(Dataset records)
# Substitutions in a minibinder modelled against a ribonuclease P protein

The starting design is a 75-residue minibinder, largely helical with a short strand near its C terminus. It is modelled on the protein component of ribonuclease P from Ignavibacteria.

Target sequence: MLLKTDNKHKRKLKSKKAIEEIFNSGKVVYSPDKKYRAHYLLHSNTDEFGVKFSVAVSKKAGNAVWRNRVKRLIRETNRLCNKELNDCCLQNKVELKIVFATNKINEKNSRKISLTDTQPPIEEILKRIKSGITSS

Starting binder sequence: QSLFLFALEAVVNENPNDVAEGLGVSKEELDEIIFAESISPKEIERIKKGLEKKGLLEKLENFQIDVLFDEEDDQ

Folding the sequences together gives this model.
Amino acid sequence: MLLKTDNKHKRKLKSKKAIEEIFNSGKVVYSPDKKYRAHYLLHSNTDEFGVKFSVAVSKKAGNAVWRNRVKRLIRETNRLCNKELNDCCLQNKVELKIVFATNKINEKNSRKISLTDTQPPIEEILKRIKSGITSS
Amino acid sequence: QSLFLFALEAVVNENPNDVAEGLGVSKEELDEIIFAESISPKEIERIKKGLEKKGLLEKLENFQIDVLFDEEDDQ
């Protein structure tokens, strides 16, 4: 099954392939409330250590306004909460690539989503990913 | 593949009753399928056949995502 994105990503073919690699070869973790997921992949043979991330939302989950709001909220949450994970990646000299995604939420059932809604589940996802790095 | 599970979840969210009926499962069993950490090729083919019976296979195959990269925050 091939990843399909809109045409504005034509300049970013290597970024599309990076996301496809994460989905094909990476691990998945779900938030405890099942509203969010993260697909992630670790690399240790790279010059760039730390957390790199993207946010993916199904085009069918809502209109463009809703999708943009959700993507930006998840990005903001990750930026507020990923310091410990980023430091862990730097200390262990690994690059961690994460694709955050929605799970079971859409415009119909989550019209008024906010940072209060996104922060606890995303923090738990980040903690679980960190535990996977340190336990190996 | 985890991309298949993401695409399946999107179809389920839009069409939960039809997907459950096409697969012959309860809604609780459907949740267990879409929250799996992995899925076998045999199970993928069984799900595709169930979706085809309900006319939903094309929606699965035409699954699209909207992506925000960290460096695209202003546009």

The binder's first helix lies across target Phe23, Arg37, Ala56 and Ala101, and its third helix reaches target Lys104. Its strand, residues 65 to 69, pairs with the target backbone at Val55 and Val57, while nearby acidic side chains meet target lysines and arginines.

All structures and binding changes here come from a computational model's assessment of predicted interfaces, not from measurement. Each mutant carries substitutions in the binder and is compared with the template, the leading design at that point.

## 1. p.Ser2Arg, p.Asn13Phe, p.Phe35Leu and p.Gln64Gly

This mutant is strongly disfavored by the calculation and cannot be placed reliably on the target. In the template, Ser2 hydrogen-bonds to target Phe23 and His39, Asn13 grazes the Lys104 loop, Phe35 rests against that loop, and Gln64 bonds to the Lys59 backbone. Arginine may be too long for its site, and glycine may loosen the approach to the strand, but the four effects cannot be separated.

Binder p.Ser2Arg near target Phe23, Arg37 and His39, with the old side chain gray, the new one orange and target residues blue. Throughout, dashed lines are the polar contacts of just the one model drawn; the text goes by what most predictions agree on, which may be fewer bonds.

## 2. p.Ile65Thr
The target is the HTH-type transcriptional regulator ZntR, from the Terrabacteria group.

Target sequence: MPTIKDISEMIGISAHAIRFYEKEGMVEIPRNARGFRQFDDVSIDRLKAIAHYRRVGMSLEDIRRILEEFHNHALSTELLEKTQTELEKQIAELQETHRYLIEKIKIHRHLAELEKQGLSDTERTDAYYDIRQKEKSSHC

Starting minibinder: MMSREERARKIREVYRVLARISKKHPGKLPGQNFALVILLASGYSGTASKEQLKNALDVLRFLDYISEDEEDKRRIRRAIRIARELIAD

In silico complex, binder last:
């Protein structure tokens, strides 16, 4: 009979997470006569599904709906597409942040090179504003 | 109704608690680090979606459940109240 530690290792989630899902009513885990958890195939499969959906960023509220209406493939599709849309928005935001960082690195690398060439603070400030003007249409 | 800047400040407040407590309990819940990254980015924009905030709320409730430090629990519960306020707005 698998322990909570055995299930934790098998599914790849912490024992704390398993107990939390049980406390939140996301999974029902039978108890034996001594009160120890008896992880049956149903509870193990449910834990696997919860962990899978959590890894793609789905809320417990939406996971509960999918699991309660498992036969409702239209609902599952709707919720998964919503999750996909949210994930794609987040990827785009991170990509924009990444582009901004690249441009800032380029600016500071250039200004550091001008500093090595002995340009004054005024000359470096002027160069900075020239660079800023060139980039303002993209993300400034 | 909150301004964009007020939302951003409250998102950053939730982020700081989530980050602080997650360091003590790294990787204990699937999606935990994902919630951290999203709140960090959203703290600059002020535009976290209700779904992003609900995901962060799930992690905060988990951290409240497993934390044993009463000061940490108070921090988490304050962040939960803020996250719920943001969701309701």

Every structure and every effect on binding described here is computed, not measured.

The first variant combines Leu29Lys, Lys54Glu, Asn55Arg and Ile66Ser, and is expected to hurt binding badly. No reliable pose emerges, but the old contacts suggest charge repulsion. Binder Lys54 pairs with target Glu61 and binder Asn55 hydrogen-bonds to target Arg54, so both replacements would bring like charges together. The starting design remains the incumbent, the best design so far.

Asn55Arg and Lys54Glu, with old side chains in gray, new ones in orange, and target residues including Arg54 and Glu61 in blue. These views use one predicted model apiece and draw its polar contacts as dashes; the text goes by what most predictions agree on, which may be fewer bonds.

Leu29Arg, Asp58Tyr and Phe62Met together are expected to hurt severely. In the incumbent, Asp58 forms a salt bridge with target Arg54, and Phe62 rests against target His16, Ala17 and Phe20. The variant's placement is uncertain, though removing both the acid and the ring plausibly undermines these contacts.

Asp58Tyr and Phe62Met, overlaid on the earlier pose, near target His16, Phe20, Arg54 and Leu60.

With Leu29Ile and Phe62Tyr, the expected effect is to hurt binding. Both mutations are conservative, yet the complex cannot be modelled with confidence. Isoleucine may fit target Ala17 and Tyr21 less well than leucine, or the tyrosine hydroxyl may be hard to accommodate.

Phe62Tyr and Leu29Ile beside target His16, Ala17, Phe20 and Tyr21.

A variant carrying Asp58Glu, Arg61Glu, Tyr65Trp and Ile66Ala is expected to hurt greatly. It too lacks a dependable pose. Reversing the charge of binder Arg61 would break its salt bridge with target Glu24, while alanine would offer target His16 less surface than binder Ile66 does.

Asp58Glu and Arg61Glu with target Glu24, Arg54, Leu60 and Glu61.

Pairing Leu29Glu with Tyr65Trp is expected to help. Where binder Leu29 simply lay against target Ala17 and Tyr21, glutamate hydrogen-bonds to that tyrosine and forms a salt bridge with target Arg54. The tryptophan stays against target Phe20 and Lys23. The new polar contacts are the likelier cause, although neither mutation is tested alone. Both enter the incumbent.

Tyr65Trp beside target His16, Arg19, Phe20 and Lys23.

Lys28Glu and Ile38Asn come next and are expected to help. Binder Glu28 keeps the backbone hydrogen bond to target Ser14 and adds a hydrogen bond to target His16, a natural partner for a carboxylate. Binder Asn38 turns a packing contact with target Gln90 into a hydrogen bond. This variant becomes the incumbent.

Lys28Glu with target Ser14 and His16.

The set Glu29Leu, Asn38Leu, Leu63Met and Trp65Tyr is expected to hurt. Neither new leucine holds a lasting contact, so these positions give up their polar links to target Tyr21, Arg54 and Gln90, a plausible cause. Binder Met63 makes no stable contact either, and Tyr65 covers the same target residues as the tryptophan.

About this exercise
Set down, unchanged, only those lines above that fall between the line with "With Leu29Ile and" and the line with "Phe62Tyr and Leu29Ile", the two end lines included.

Response below
With Leu29Ile and Phe62Tyr, the expected effect is to hurt binding. Both mutations are conservative, yet the complex cannot be modelled with confidence. Isoleucine may fit target Ala17 and Tyr21 less well than leucine, or the tyrosine hydroxyl may be hard to accommodate.

Phe62Tyr and Leu29Ile beside target His16, Ala17, Phe20 and Tyr21.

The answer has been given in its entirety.